Can't you hear Satan's hosts cheering at such news? When Jesus made His debut into the world, the angelic fanfare announced, "He will save His people from their sins."19 What has happened? Why doesn't the world get to see more clear evidence that His people are indeed saved from sin, not in it?
The reason is that "the little horn" power has "cast truth down to the ground" and developed a "transgression of desolation."20 It has hidden Christ from clear view while professing to worship Him, and has substituted a far-away "Christ" who cannot save from sin. And billions do not know the switch that has happened.
The 1888 message is unique in that it rediscovered both the closeness of the Savior, and how powerfully He can deliver from the tentacles of deep sin.
The Reason Why Christ Can Save Every Sinner On Earth
The 1888 message turns the spotlight on the book of Hebrews. Christ's closeness qualifies Him to penetrate to these inner recesses of our psychic, sinful alienation:
We see Jesus, who was made a little lower than the angels ... that He, by the grace of God, might taste death for everyone.

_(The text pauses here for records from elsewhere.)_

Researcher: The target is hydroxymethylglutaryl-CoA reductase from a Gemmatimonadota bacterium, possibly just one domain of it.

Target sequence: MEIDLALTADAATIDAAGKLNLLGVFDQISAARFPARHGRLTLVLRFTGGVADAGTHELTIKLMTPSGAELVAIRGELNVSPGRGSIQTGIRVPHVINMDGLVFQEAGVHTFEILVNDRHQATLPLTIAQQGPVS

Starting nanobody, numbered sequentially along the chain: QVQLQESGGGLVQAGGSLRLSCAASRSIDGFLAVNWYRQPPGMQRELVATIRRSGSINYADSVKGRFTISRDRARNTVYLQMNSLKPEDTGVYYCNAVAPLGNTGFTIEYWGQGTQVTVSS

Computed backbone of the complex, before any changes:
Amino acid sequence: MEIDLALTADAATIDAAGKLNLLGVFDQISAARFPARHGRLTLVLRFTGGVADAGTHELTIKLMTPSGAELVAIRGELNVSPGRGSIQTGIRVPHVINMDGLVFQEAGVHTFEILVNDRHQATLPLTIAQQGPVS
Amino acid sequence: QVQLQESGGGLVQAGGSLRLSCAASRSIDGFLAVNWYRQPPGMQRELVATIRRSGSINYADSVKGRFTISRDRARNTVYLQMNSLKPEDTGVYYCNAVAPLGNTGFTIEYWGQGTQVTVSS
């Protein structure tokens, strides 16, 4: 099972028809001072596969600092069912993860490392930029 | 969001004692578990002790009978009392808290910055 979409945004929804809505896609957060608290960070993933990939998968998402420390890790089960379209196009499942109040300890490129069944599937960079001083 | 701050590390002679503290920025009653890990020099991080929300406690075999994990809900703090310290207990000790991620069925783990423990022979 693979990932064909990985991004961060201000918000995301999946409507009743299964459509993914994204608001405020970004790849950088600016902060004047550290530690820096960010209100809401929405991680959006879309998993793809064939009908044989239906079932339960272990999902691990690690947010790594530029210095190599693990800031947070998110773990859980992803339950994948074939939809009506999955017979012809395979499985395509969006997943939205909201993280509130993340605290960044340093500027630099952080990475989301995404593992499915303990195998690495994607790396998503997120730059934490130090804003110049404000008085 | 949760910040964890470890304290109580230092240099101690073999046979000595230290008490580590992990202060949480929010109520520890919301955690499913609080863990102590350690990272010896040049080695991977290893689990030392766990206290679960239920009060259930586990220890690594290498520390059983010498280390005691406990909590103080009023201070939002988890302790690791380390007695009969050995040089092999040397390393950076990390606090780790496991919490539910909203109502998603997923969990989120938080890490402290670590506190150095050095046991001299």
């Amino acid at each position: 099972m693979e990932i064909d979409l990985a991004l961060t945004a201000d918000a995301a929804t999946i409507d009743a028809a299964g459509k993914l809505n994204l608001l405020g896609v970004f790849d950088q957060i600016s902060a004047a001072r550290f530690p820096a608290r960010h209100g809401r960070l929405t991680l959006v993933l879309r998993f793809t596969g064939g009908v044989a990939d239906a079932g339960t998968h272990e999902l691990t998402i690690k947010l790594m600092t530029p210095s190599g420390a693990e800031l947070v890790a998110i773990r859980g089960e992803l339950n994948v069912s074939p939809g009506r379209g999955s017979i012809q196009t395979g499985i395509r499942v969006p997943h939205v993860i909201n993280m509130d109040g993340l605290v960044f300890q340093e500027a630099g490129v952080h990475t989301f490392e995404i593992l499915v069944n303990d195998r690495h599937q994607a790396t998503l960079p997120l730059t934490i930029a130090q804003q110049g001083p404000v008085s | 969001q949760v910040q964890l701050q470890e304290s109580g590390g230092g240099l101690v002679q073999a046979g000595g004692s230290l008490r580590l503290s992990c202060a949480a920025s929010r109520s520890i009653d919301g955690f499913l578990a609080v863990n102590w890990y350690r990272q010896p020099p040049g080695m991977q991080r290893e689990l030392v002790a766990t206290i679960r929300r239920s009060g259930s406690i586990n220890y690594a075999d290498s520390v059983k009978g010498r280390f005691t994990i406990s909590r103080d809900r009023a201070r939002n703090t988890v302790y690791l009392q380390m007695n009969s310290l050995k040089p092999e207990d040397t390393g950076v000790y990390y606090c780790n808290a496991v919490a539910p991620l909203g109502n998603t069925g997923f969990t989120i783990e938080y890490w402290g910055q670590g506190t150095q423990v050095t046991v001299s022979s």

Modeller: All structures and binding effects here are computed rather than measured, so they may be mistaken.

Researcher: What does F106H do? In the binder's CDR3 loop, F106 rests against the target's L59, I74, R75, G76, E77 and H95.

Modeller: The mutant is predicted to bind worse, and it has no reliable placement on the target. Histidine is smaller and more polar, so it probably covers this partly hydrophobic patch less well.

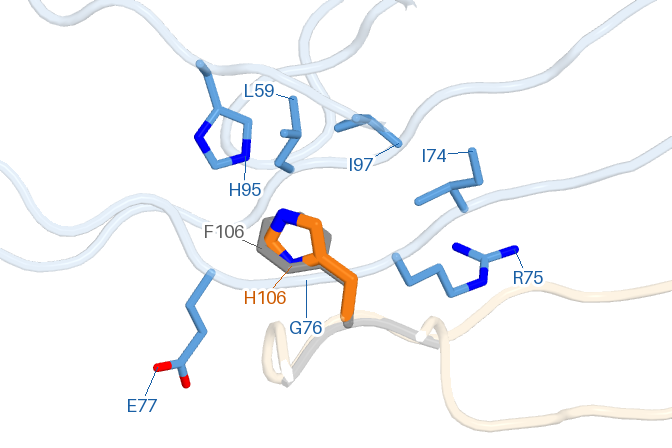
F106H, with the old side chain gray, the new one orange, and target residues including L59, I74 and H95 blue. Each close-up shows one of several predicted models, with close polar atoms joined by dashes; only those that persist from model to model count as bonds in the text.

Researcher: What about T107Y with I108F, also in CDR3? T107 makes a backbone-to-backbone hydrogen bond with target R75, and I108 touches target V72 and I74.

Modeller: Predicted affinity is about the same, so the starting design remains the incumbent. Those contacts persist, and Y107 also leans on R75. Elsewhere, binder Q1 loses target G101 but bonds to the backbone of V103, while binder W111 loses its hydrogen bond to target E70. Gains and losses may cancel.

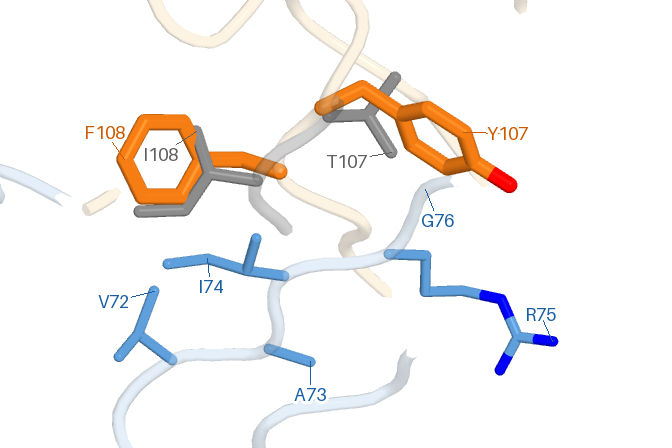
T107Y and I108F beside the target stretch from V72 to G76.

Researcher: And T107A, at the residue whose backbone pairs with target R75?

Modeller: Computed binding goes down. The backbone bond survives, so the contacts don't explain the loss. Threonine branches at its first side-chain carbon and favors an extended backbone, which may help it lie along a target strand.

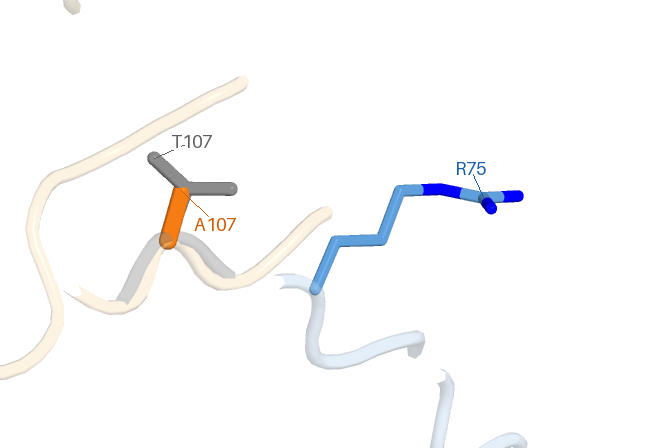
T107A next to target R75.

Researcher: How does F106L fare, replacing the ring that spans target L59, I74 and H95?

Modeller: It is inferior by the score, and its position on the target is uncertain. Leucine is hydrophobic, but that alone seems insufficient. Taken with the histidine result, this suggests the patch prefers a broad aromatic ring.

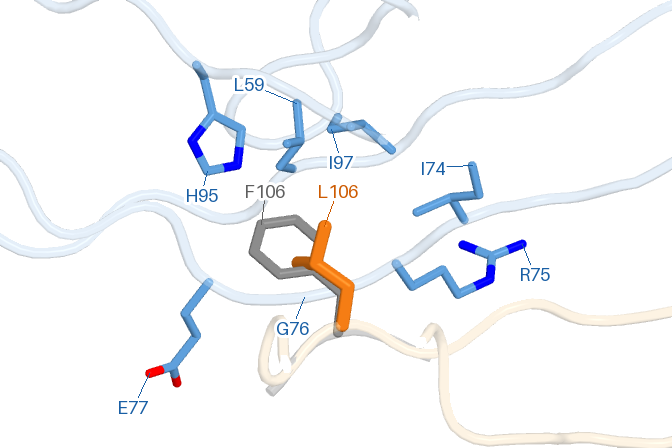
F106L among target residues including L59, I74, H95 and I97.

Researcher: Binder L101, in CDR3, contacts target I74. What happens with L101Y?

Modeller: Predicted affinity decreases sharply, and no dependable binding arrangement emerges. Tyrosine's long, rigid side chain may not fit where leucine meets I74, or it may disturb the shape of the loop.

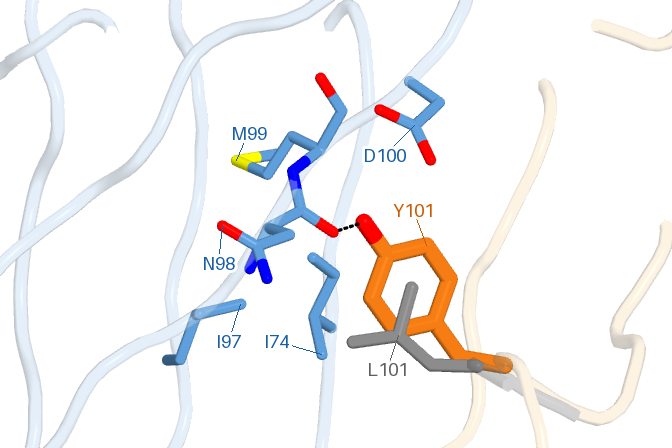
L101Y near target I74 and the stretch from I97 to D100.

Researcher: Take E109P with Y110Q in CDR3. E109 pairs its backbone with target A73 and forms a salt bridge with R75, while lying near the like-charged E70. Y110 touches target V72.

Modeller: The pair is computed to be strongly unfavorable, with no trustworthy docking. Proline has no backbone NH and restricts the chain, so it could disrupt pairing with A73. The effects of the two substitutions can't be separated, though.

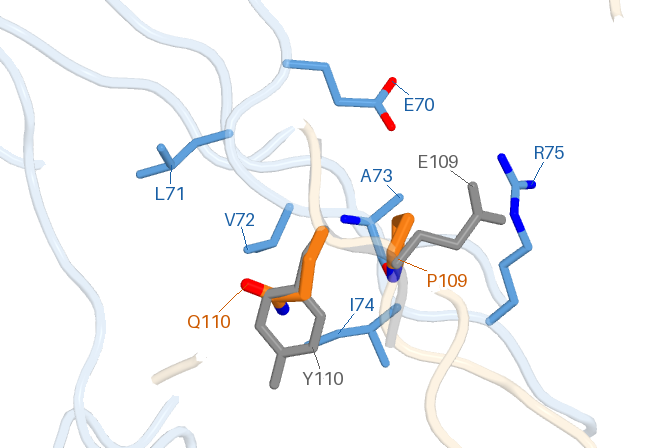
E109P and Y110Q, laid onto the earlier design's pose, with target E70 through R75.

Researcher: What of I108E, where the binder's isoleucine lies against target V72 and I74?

For it was fitting for Him ... to make the author of their salvation perfect through sufferings.
For both He who sanctifies, and those who are being sanctified are all of one, for which reason He is not ashamed to call them brethren, saying ... "I will put My trust in Him."...
Inasmuch then as the children have partaken of flesh and blood, He Himself likewise shared in the same, that through death He might destroy him who had the power of death, that is, the devil, and release those who through fear of death were all their lifetime subject to bondage. For indeed He does not give aid to angels, but He does give aid to the seed of Abraham [He took on Him the seed of Abraham, KJV].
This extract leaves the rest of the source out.